ベネッセコーポレーションの幼児向け通信教育教材「こどもちゃれんじ」の人気キャラクター「しまじろう」の冒険を、アニメと実写を交えて描く劇場版シリーズ第5作。ガオガオさんが発明したモグール号に乗り込み、砂漠にやってきたしまじろうたちは、砂嵐でお母さんとはぐれてしまったという元気な女の子ココと出会う。しまじろうたちは、危険がいっぱいの砂漠で、一緒にココのお母さんを探すことになる。映画館で初めての映画を見る幼児も楽しめるよう、歌やダンス、応援などで作品に参加することができ、劇場内を暗くしない、約60分の上映中に途中休憩を設けるといった工夫が盛り込まれている。
映画.comより引用

ガラガラヘビがやってくるお腹をすかせてやってくる

本作は問題作だ。

何と言っても母親が観たら怒り出すんじゃないかという内容だからだ。
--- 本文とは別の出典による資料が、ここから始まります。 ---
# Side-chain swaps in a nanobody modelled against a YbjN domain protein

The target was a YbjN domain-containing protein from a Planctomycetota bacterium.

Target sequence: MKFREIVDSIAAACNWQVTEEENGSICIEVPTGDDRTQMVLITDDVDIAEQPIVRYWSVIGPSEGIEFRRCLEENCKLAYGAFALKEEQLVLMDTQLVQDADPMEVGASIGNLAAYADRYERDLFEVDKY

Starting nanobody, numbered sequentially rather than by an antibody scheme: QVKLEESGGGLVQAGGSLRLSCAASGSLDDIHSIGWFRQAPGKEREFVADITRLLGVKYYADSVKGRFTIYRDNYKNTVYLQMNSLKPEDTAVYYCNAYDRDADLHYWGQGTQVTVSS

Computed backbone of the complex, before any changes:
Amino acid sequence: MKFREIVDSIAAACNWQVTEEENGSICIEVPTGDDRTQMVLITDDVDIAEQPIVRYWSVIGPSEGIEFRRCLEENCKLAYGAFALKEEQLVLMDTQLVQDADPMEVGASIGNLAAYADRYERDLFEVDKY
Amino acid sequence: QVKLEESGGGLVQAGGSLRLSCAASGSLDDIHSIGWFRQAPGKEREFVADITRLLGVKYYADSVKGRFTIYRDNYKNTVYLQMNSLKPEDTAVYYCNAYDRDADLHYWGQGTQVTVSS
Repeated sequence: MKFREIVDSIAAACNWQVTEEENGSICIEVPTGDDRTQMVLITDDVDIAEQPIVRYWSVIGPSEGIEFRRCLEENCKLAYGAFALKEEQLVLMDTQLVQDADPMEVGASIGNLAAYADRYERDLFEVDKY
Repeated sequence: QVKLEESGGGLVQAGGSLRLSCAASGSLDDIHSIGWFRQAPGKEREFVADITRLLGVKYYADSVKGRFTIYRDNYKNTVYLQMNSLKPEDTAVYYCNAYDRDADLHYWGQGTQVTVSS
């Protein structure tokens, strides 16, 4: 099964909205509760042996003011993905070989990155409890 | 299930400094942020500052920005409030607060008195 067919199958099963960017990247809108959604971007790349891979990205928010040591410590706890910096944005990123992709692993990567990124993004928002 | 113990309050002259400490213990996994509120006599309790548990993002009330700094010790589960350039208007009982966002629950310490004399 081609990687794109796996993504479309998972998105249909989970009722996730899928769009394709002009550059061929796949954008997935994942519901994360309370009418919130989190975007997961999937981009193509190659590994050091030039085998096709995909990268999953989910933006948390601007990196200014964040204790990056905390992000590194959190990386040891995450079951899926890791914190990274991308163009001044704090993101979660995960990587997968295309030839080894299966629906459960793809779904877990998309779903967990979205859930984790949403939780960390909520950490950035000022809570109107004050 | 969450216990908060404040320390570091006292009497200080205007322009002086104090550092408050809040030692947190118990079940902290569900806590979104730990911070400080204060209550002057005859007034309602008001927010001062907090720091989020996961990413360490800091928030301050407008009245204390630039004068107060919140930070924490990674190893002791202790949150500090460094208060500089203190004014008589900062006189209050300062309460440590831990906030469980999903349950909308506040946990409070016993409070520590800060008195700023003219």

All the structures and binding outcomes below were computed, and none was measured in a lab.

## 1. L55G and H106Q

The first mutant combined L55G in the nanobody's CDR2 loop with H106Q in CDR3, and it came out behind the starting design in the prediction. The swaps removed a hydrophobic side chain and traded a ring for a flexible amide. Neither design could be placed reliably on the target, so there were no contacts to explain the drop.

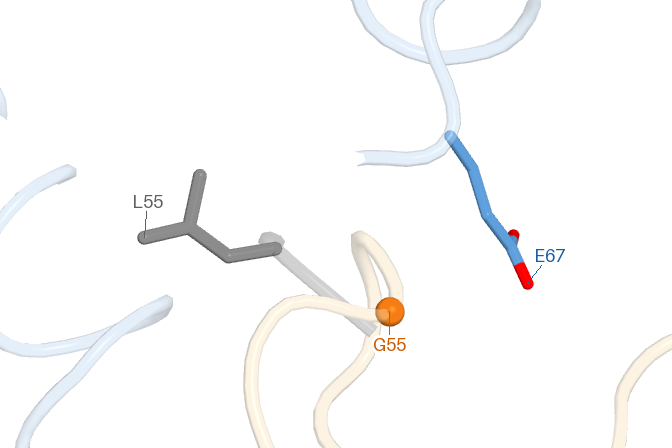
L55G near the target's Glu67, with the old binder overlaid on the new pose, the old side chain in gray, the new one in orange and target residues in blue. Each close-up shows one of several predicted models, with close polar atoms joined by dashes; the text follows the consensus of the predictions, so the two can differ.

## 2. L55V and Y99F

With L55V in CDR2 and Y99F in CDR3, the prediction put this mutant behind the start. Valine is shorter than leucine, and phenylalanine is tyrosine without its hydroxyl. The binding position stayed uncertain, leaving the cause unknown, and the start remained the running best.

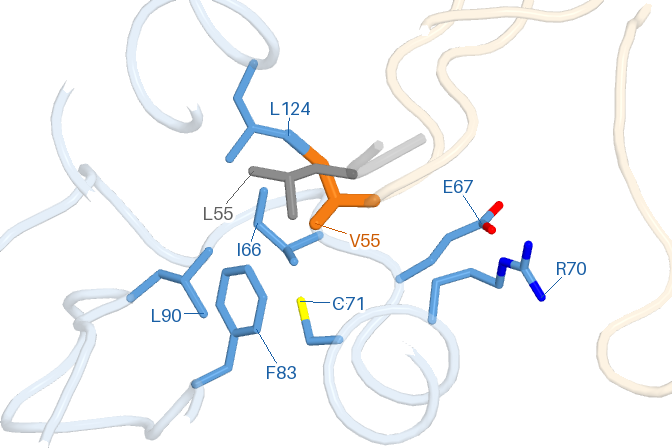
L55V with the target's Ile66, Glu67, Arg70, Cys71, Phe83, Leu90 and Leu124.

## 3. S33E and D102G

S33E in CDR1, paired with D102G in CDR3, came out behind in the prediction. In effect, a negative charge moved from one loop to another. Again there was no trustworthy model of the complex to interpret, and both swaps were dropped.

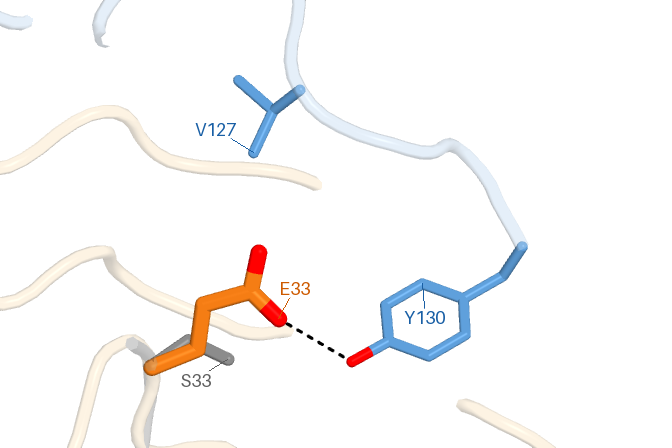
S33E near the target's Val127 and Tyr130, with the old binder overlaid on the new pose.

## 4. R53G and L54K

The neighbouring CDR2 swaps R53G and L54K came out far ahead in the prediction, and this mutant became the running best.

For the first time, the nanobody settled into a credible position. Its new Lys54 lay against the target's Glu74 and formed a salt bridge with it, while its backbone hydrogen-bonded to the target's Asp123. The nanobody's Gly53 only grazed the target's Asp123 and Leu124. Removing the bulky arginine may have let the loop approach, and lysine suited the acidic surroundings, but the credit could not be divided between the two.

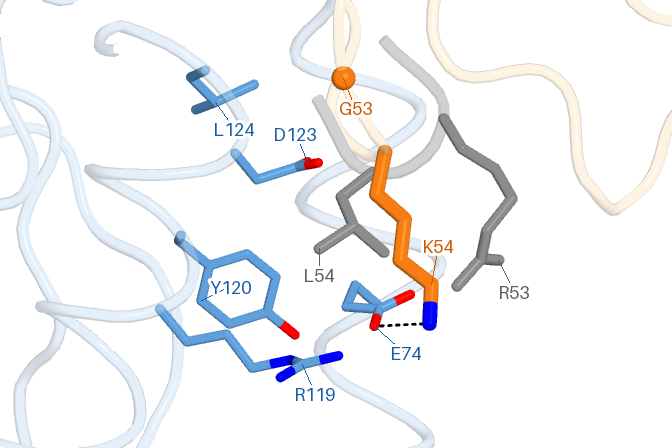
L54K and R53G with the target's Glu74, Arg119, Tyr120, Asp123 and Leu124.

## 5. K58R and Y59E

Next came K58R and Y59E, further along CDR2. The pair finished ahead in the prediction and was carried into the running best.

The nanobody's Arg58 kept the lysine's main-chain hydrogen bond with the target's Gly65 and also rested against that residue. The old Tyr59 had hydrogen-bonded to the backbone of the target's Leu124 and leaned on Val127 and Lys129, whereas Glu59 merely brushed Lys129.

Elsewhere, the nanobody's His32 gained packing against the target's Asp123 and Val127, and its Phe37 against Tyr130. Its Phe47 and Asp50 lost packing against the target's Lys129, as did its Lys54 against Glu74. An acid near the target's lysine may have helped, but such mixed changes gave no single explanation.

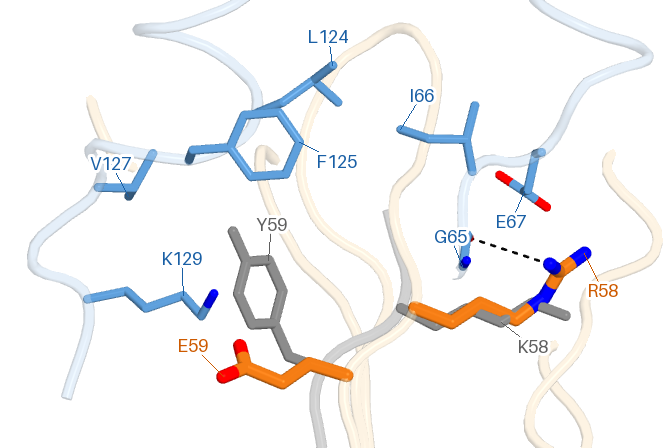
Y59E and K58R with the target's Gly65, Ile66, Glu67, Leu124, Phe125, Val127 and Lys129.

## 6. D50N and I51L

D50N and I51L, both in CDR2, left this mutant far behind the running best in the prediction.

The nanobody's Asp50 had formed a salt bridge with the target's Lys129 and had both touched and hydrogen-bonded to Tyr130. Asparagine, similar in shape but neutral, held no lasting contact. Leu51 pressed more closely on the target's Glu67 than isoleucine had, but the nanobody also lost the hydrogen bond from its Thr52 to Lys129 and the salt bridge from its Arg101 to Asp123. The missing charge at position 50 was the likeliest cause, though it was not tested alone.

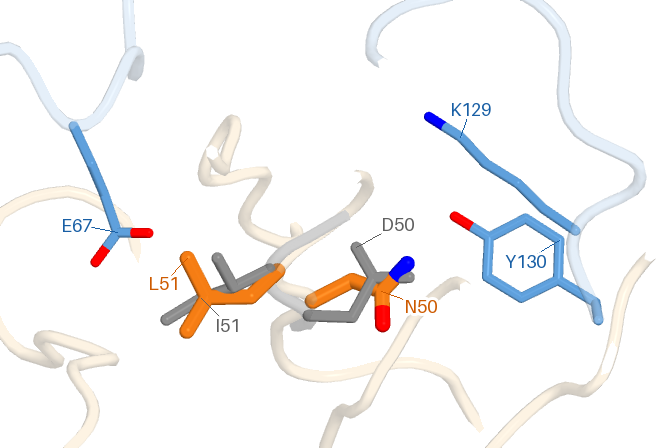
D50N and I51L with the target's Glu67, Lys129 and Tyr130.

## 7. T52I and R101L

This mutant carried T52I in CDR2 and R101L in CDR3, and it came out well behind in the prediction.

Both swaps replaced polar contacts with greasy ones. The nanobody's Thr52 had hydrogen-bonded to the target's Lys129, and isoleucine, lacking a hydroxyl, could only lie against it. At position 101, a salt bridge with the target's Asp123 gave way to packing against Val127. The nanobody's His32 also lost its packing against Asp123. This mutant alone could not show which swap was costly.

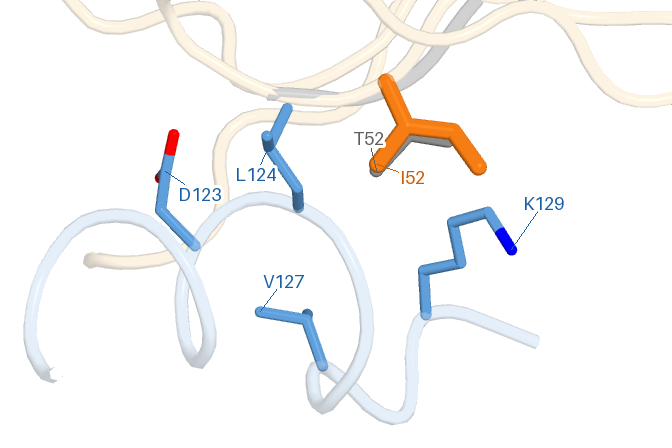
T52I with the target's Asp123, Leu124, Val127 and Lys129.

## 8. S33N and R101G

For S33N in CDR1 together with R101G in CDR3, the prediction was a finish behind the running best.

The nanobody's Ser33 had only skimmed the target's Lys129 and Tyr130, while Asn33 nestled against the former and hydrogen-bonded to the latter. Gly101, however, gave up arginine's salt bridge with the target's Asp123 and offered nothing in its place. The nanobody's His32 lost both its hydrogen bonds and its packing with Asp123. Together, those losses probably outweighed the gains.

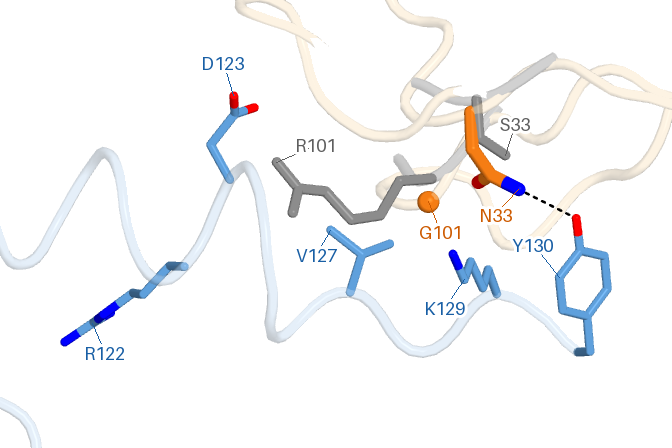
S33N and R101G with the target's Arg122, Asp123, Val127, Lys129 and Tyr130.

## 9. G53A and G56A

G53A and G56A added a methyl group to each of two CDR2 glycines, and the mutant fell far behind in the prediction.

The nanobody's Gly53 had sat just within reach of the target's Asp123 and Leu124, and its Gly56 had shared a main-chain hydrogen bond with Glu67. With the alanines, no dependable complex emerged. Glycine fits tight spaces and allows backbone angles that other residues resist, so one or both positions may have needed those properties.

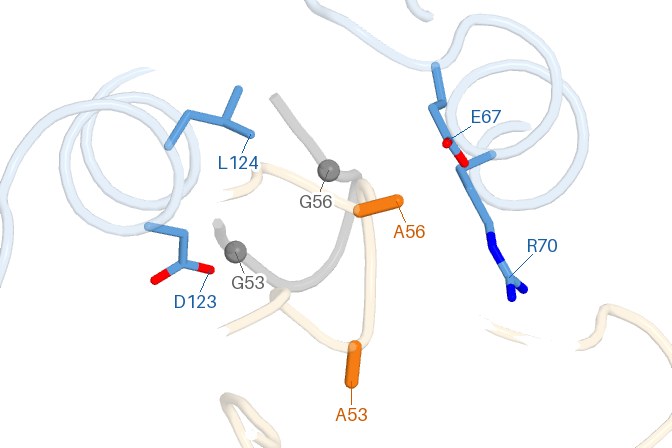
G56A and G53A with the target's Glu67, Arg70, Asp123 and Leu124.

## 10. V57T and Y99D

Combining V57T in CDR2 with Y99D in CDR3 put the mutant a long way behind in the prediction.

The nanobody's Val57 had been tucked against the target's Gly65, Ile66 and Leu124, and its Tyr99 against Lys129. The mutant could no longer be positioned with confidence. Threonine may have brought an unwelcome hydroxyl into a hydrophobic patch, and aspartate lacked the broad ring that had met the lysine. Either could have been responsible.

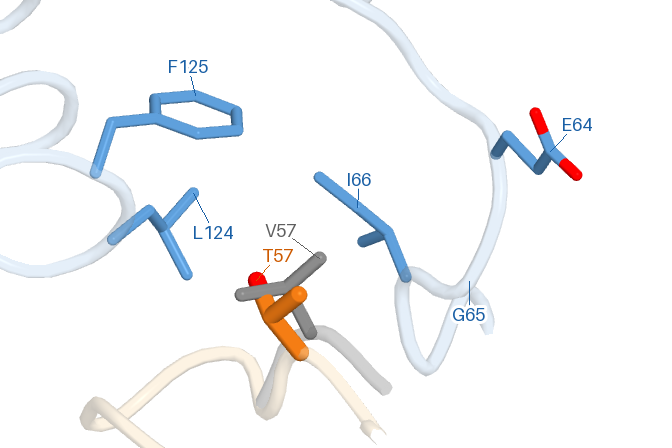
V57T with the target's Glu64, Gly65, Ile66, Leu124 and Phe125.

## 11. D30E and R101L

しまじろうとはなちゃんは、庭で泥んこ遊びをしている。ガオガオさんが開発したモグール号に想いを寄せて泥んこ遊びをしているのです。しまじろう母ことさくらが「朝ごはんよ」と呼ぶのだが、しまじろう、はなちゃんの泥だらけっぷりに驚愕する。廊下も泥まみれである。さくらは増える家事に青ざめ怒る。しかし、父しまたろうは「まあいいじゃないか」と諭すのだ。この光景を見て、専業主婦の方々は怒るのではないでしょうか?「あんたは家事しないじゃないか」と。実際、平林監督のしまじろう映画5本を観て、しまたろうが家事らしきことをしているのは、『劇場版しまじろうのわお!しまじろうとフフのだいぼうけん 〜すくえ!七色の花〜』で花の面倒を見るだけ。しかもその家事はしまじろうへアウトソーシングしているのです。彼は郵便配達業で家庭に給料を持ち帰るだけが仕事で、家事はほとんどノータッチなのだ。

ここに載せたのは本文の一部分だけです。